What you will do.
Take the lines from the one with "Numbering runs sequentially" through the end of the material below and repeat them exactly, dropping every picture.

Records for the task.
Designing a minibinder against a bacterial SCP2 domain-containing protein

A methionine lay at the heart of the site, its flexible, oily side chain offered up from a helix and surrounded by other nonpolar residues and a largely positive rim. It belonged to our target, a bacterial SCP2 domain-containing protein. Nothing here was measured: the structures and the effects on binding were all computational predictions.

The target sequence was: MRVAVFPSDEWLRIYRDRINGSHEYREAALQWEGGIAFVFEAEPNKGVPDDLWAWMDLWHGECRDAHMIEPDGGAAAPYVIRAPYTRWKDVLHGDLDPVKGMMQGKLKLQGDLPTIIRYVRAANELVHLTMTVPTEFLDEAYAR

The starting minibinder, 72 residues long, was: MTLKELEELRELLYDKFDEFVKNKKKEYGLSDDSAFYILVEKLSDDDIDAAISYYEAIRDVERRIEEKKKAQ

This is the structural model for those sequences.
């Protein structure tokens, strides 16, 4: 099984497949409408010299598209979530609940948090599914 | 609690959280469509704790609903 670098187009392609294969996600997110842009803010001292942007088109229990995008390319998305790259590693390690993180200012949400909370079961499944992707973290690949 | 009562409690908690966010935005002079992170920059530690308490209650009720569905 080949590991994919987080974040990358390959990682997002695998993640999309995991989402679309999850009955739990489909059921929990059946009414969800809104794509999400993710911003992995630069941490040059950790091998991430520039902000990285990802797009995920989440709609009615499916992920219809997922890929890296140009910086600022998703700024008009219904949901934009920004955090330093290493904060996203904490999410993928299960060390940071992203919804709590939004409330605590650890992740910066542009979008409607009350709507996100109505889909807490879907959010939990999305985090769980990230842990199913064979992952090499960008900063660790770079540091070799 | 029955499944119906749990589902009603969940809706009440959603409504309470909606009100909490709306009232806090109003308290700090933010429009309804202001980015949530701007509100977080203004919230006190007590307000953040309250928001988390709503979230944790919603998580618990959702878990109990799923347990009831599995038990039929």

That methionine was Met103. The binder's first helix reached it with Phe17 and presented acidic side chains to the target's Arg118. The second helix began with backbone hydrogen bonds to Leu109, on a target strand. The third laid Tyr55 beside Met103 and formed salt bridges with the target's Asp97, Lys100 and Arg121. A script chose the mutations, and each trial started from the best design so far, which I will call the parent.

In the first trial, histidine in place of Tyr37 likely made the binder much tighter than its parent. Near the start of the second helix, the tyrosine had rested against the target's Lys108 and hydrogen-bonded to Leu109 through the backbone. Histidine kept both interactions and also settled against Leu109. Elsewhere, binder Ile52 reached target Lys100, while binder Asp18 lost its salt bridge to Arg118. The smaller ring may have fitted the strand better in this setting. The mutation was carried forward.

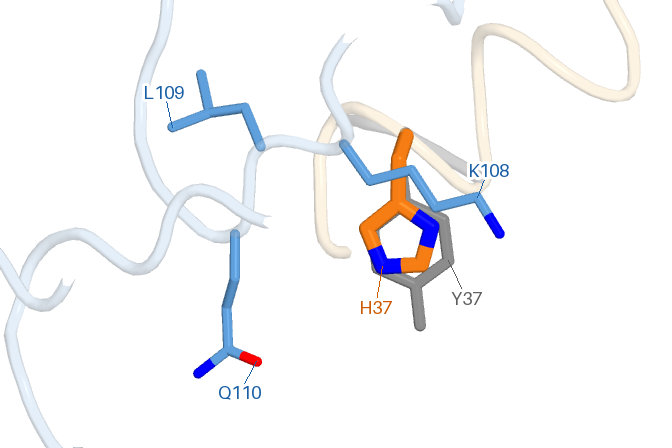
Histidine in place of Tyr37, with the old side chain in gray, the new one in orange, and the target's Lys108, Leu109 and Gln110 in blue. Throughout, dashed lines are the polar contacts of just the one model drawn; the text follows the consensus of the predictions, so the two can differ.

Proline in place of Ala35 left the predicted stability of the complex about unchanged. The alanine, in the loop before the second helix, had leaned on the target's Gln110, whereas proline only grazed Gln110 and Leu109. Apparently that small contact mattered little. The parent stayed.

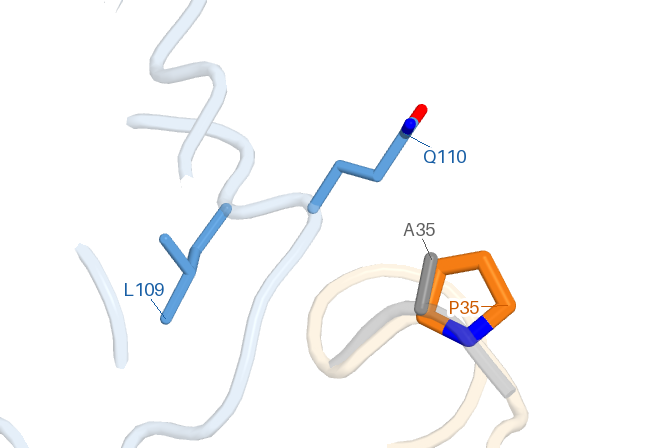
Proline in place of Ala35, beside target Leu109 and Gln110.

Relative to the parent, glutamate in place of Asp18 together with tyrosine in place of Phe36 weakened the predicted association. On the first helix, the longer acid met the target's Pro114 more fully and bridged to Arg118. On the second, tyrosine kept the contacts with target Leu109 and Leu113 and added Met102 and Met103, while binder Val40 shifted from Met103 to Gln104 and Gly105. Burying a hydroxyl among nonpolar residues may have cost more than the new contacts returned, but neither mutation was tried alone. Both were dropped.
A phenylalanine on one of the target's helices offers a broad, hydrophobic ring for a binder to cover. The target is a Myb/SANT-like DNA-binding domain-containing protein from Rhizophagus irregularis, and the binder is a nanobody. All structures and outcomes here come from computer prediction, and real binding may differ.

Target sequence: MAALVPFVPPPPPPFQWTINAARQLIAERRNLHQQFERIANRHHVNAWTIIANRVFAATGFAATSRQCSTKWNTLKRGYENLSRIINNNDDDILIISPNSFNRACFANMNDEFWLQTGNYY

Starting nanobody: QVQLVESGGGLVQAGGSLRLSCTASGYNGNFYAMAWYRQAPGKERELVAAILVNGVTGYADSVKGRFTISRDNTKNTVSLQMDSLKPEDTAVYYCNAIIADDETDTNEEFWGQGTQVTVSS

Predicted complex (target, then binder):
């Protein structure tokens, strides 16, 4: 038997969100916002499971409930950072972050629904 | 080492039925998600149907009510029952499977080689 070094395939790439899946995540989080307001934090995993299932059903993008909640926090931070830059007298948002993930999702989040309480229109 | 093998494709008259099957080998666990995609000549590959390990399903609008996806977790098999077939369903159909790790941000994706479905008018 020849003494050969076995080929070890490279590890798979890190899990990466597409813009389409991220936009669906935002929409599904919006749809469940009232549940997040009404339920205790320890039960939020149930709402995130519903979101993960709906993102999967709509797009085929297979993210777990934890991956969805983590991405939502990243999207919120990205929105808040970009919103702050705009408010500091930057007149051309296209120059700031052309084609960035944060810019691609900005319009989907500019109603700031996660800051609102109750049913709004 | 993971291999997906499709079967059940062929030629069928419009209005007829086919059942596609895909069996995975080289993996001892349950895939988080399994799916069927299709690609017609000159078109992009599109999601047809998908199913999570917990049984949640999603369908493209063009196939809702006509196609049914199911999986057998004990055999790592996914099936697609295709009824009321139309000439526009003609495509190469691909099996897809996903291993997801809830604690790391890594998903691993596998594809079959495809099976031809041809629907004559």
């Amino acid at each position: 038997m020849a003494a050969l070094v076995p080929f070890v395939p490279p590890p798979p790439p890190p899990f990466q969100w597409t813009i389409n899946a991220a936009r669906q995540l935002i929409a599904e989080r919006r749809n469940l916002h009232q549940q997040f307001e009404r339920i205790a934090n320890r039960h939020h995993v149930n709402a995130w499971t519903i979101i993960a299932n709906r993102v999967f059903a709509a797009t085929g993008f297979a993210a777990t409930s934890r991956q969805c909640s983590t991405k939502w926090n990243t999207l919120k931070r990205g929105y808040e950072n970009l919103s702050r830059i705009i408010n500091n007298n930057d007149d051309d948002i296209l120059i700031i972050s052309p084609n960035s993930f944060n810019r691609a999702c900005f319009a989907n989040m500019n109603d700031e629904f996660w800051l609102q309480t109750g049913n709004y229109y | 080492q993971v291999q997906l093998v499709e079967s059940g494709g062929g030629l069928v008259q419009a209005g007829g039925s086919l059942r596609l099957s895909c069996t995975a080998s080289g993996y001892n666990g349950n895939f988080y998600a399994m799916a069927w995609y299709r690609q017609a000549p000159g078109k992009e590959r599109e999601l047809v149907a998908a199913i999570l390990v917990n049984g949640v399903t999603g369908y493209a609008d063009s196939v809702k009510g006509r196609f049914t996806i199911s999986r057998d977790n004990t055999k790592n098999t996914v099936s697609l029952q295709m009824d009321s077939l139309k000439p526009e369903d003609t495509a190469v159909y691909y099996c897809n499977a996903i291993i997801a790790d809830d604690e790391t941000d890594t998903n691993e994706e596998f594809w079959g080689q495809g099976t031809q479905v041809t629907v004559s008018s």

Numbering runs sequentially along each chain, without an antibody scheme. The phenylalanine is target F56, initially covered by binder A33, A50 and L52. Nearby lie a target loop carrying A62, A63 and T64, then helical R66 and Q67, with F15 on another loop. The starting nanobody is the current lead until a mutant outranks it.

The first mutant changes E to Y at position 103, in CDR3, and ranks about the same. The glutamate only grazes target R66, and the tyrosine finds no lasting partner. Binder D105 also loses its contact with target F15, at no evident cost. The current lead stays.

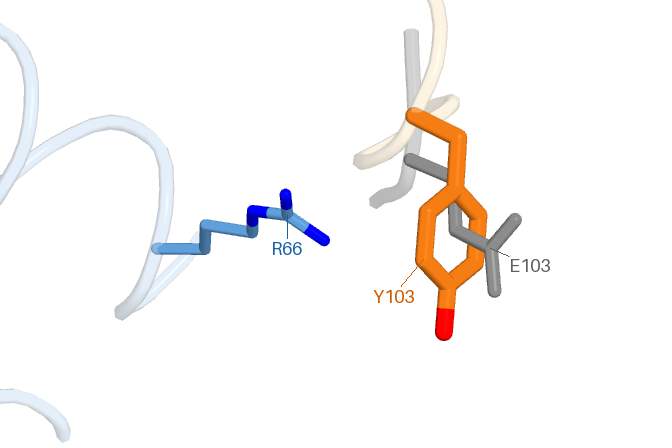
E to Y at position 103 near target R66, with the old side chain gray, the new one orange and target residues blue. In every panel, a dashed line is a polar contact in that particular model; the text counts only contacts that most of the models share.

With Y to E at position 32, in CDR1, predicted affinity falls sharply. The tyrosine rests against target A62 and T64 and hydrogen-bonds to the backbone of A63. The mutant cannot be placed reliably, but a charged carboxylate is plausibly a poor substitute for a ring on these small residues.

Exercise output.
Numbering runs sequentially along each chain, without an antibody scheme. The phenylalanine is target F56, initially covered by binder A33, A50 and L52. Nearby lie a target loop carrying A62, A63 and T64, then helical R66 and Q67, with F15 on another loop. The starting nanobody is the current lead until a mutant outranks it.

The first mutant changes E to Y at position 103, in CDR3, and ranks about the same. The glutamate only grazes target R66, and the tyrosine finds no lasting partner. Binder D105 also loses its contact with target F15, at no evident cost. The current lead stays.

E to Y at position 103 near target R66, with the old side chain gray, the new one orange and target residues blue. In every panel, a dashed line is a polar contact in that particular model; the text counts only contacts that most of the models share.

With Y to E at position 32, in CDR1, predicted affinity falls sharply. The tyrosine rests against target A62 and T64 and hydrogen-bonds to the backbone of A63. The mutant cannot be placed reliably, but a charged carboxylate is plausibly a poor substitute for a ring on these small residues.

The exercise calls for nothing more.